■ WHAT YOU WILL DO
Using the listing below, copy every line that mentions "between".

[Start of Attachment]

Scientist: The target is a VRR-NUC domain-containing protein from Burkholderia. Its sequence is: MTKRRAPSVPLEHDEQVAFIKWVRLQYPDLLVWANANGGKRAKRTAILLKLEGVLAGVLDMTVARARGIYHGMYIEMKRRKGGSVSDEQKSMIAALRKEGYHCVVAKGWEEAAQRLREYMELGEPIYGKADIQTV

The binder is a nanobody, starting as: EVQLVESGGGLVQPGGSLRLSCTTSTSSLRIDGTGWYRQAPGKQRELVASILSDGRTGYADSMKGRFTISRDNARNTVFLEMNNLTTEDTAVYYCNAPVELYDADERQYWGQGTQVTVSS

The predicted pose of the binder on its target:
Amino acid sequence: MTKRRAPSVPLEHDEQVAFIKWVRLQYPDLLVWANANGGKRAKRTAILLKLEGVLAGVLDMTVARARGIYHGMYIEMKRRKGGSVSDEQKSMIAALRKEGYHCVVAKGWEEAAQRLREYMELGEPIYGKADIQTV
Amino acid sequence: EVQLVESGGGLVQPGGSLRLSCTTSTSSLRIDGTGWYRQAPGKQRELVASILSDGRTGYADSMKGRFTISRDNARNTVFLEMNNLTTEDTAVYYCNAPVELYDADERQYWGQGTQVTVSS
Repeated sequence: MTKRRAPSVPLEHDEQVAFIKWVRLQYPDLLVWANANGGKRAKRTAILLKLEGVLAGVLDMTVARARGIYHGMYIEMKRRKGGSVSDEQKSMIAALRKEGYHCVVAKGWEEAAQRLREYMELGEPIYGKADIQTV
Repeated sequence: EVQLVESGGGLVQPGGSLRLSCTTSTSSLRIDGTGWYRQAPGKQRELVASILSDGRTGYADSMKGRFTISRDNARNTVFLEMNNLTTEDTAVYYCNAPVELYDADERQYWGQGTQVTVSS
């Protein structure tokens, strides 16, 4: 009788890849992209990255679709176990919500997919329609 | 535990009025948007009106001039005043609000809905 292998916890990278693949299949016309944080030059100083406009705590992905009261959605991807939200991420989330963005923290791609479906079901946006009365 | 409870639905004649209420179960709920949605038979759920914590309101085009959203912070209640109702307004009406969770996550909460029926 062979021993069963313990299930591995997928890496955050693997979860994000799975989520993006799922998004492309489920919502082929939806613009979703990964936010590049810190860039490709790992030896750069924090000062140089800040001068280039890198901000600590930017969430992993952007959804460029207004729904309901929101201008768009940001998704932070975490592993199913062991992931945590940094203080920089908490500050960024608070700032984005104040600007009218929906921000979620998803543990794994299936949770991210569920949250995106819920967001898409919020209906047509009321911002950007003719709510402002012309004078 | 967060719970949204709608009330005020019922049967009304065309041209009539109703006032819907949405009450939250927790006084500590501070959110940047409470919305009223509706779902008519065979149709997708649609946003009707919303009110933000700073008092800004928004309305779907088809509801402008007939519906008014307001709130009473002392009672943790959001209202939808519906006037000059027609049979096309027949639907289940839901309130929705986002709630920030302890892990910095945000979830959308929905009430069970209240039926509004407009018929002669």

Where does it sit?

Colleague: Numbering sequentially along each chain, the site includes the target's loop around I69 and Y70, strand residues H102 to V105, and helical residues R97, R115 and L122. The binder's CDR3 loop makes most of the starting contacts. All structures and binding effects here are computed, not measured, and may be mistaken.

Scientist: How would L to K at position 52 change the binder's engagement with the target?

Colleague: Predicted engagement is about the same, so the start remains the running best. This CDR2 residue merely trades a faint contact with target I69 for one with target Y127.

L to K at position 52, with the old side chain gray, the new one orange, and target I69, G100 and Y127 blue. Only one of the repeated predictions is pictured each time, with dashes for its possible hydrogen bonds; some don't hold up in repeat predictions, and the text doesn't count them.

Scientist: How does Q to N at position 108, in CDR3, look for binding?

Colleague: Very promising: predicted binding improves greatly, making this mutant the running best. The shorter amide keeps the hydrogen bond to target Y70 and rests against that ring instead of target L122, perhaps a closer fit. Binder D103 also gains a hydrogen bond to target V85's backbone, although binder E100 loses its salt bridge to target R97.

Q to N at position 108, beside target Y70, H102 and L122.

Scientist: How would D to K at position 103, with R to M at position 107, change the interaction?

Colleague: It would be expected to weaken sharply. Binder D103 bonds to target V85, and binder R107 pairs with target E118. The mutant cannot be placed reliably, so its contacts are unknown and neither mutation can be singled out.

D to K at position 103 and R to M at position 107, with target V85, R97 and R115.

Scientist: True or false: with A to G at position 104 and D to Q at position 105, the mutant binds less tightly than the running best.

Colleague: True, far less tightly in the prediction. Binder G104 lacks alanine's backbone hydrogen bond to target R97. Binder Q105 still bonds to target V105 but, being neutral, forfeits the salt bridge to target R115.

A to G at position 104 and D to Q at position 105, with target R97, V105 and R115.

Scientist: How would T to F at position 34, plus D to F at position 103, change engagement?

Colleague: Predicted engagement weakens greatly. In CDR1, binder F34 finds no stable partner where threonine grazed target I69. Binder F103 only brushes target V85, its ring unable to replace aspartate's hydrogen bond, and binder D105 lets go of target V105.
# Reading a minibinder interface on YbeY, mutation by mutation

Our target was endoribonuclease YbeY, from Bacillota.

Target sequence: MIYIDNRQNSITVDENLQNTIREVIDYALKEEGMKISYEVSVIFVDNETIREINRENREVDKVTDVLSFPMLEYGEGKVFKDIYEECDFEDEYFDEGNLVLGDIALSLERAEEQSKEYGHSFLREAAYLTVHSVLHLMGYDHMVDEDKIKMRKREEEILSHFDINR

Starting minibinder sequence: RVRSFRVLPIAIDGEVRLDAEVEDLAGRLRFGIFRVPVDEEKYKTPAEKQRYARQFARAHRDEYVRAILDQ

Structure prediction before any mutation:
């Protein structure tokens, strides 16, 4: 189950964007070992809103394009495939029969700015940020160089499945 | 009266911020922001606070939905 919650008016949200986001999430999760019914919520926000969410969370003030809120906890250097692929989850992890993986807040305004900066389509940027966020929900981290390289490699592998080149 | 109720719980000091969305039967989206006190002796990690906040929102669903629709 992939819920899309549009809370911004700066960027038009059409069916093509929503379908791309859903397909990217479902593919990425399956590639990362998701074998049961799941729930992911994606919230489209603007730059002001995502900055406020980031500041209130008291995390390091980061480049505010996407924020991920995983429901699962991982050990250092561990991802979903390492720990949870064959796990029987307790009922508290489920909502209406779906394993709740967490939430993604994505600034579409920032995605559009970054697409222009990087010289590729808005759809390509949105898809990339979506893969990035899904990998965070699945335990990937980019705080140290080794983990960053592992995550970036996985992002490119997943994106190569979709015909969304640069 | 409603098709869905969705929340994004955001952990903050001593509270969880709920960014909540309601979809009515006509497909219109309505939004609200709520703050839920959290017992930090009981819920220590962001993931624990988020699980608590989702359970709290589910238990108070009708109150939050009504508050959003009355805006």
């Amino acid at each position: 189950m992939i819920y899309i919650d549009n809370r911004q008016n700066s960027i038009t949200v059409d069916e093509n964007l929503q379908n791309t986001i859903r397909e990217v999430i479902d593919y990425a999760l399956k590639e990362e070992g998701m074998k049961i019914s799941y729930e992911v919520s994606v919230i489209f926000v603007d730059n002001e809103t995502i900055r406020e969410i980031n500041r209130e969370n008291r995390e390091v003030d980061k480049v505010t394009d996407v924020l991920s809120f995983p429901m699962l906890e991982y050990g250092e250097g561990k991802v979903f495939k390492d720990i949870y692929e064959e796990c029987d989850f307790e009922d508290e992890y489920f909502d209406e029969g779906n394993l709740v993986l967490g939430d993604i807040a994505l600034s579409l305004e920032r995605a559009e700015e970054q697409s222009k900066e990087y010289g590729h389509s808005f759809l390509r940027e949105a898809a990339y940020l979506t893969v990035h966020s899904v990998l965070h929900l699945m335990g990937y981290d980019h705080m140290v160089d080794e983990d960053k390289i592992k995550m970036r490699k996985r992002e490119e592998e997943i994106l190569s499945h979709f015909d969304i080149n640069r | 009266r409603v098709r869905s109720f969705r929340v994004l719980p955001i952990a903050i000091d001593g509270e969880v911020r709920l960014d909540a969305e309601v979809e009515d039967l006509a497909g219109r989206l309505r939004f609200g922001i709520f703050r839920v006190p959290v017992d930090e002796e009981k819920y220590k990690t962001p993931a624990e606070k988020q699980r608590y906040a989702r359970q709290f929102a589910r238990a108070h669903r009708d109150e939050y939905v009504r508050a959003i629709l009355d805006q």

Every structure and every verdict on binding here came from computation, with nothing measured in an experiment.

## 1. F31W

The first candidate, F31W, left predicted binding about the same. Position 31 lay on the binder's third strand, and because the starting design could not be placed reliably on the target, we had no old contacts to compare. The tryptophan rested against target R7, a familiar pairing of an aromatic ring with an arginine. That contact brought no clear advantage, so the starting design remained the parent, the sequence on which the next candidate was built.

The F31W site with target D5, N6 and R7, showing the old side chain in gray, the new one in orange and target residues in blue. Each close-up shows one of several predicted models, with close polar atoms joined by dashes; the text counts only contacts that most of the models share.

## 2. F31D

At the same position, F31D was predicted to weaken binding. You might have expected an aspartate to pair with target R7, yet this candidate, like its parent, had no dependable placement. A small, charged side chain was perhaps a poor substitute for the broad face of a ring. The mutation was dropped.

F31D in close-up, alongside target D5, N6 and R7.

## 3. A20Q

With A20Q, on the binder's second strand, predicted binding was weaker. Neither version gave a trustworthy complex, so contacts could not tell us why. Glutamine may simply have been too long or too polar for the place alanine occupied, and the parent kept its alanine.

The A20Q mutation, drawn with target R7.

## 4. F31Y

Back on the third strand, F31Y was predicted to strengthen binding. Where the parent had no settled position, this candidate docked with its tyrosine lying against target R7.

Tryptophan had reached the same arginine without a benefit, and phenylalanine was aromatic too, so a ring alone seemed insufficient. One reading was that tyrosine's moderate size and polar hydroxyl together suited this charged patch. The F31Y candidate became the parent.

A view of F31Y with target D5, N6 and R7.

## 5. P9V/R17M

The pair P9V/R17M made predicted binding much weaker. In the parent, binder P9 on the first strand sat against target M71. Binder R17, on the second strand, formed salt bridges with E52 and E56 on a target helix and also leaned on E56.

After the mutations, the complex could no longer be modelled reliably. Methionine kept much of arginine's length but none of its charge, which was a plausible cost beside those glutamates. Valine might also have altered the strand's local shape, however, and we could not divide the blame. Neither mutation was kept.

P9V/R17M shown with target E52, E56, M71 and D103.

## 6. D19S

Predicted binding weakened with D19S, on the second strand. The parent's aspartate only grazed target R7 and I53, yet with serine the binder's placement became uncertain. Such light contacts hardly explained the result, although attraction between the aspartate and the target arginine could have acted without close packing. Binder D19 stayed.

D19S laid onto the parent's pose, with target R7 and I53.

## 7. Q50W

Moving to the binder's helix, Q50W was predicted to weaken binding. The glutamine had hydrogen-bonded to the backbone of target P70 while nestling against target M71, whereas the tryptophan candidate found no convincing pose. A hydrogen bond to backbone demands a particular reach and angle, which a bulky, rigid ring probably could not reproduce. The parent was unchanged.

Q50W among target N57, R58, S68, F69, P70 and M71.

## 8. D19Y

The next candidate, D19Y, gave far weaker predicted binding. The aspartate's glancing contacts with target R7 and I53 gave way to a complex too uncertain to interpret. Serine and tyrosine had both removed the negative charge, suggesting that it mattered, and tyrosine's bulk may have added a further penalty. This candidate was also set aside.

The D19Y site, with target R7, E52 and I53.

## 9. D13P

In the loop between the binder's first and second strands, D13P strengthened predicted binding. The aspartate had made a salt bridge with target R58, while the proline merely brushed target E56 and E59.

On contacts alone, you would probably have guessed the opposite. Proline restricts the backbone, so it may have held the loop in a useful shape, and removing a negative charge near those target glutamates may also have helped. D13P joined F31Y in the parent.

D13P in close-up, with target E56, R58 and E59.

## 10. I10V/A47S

[End of Attachment]

■ SOLVED EXERCISE
Predicted binding weakened with D19S, on the second strand. The parent's aspartate only grazed target R7 and I53, yet with serine the binder's placement became uncertain. Such light contacts hardly explained the result, although attraction between the aspartate and the target arginine could have acted without close packing. Binder D19 stayed.
In the loop between the binder's first and second strands, D13P strengthened predicted binding. The aspartate had made a salt bridge with target R58, while the proline merely brushed target E56 and E59.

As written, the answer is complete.